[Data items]
╭──

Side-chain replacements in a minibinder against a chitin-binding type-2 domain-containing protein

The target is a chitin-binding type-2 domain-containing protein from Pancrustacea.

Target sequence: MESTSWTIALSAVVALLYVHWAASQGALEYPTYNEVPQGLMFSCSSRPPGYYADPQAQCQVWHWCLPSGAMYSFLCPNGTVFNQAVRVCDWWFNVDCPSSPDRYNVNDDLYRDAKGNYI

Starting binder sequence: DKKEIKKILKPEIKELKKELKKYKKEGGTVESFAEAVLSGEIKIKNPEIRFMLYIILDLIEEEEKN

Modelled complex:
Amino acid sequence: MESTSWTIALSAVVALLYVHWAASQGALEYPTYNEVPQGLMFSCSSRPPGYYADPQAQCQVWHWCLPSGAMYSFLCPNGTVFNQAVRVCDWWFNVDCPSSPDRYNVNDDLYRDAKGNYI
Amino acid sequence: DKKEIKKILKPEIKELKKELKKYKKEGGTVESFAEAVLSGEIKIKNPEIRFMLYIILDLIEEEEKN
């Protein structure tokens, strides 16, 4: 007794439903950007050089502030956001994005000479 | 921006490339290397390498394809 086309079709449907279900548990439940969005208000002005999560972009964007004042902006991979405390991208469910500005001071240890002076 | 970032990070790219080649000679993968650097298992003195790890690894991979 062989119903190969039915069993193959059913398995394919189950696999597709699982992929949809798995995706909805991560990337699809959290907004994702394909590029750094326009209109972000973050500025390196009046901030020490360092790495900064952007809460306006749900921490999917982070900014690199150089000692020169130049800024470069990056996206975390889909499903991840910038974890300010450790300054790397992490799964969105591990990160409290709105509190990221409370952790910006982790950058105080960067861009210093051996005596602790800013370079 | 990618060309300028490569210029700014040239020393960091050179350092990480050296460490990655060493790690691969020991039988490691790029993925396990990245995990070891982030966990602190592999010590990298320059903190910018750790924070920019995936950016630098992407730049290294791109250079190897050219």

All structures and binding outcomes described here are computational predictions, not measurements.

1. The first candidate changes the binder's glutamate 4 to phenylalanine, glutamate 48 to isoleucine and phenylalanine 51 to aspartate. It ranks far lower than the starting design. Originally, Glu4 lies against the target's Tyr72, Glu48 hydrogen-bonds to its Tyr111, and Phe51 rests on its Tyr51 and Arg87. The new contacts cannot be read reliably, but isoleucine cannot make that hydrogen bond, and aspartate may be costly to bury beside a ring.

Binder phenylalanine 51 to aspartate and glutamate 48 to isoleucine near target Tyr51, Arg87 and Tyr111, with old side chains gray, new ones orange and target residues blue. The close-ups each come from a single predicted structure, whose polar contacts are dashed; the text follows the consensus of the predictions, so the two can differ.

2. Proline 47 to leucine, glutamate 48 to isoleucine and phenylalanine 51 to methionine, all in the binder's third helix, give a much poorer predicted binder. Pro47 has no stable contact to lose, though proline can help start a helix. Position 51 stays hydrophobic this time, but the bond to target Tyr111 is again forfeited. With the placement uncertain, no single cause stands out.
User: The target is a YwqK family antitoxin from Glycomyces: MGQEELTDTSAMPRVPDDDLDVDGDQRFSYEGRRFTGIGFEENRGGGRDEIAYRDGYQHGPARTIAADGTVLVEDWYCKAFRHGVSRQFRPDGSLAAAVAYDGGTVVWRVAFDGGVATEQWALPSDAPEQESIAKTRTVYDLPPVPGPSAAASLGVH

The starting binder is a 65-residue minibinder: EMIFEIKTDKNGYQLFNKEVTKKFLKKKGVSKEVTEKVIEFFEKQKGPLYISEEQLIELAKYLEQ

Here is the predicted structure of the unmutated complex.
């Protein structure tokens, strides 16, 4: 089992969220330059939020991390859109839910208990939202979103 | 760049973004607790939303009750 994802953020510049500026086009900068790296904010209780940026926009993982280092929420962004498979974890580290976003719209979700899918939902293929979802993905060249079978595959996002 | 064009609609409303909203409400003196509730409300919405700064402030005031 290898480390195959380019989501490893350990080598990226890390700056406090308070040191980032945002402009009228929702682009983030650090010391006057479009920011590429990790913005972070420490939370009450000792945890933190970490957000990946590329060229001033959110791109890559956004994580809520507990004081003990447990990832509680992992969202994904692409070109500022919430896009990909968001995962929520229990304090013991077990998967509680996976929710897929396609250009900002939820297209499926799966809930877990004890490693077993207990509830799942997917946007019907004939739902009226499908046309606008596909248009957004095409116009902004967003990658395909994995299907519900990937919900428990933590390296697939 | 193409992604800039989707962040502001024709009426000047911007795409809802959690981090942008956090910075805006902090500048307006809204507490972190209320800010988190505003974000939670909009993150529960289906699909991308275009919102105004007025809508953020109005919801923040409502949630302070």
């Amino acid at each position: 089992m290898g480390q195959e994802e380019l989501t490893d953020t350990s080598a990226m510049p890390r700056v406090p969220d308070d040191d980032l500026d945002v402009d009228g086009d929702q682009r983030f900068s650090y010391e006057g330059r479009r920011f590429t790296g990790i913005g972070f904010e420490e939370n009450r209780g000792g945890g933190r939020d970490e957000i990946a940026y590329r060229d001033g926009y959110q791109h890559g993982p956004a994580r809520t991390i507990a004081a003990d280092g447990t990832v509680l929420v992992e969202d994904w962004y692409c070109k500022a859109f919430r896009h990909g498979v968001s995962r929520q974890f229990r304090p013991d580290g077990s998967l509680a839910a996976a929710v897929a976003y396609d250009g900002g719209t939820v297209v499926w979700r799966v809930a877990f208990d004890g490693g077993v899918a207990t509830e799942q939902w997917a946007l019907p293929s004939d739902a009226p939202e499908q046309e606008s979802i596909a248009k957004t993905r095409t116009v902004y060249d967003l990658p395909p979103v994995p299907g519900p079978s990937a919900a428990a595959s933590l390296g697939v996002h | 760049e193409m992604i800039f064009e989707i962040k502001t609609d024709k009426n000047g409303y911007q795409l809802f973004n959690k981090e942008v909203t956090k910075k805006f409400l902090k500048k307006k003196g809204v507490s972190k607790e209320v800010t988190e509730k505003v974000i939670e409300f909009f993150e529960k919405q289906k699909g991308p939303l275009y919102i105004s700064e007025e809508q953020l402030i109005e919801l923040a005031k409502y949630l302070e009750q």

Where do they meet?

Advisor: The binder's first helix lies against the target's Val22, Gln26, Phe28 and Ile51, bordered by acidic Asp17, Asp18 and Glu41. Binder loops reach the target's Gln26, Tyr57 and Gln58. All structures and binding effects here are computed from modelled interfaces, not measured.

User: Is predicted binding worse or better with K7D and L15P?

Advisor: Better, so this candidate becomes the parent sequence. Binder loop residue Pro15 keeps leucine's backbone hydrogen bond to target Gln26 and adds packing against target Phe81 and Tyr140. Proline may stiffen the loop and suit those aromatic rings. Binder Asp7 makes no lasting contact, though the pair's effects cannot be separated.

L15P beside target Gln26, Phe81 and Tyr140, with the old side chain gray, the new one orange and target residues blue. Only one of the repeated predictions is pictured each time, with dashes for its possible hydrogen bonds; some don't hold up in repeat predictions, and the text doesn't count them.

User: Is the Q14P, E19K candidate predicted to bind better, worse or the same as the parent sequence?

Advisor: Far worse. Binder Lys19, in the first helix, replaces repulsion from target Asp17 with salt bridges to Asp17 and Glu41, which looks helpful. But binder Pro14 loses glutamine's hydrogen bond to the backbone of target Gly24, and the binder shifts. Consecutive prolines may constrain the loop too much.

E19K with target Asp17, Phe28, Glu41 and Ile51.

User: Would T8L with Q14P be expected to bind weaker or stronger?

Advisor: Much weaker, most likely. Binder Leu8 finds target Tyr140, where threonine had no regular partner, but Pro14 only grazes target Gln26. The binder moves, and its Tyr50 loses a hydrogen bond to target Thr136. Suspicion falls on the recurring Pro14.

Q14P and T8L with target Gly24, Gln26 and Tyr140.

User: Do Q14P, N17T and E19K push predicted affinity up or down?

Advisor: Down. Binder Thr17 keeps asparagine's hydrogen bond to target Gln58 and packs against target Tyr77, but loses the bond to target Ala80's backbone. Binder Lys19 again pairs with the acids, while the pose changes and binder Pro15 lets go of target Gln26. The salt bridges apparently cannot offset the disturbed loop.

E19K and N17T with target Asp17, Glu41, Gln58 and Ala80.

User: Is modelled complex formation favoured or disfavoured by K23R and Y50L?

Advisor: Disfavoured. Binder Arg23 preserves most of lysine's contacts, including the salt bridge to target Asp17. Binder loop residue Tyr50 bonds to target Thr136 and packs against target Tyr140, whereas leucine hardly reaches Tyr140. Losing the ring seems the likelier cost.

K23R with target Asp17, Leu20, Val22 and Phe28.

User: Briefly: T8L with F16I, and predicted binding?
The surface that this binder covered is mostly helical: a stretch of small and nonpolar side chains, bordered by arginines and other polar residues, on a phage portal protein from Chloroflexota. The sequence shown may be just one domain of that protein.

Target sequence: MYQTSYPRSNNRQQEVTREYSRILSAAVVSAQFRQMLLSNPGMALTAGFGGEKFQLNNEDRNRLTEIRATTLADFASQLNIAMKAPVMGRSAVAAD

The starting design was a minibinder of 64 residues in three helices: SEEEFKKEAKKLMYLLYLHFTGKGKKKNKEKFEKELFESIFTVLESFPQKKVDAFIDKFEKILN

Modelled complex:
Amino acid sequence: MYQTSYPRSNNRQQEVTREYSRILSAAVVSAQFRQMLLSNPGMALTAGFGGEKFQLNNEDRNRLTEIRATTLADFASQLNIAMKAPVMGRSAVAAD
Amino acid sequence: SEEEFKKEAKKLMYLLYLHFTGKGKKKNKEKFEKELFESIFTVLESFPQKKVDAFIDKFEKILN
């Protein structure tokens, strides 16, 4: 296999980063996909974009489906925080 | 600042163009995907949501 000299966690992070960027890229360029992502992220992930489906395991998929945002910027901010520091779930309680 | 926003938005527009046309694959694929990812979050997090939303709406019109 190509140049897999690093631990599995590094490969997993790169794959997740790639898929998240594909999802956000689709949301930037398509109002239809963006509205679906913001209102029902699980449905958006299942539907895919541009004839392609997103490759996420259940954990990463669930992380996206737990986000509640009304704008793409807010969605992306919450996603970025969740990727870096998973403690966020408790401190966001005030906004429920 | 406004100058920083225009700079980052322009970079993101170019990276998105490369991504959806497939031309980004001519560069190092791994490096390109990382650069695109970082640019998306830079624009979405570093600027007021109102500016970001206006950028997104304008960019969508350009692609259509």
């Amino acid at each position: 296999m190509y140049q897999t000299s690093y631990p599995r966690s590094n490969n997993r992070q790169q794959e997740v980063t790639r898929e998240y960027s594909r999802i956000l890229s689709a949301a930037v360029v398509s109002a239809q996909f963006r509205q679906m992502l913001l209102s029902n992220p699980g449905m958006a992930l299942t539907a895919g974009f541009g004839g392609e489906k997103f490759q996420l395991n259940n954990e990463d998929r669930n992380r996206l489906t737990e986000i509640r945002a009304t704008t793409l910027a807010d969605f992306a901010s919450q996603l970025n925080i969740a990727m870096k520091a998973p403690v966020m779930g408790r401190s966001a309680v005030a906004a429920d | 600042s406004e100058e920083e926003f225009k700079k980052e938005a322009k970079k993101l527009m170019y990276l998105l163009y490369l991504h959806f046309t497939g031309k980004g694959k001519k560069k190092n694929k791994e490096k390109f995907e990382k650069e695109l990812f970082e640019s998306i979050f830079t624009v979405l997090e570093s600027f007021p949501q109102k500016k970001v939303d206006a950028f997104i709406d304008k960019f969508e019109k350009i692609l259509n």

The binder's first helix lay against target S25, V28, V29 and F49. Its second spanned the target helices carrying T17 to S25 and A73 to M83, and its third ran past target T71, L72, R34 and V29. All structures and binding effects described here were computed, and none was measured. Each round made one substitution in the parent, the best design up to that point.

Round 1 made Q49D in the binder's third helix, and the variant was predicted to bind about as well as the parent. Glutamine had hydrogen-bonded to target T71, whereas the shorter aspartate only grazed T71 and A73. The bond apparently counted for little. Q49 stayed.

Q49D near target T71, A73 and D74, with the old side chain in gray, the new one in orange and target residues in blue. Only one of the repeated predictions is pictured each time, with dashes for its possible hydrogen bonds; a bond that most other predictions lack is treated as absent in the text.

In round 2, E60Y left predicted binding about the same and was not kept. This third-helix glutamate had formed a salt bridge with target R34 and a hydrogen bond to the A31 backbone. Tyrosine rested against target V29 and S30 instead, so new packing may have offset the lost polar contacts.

╰──

Up to and including the line with "The target is a chitin-binding", output every line of the records above exactly, starting from the first; output nothing else.

Side-chain replacements in a minibinder against a chitin-binding type-2 domain-containing protein

The target is a chitin-binding type-2 domain-containing protein from Pancrustacea.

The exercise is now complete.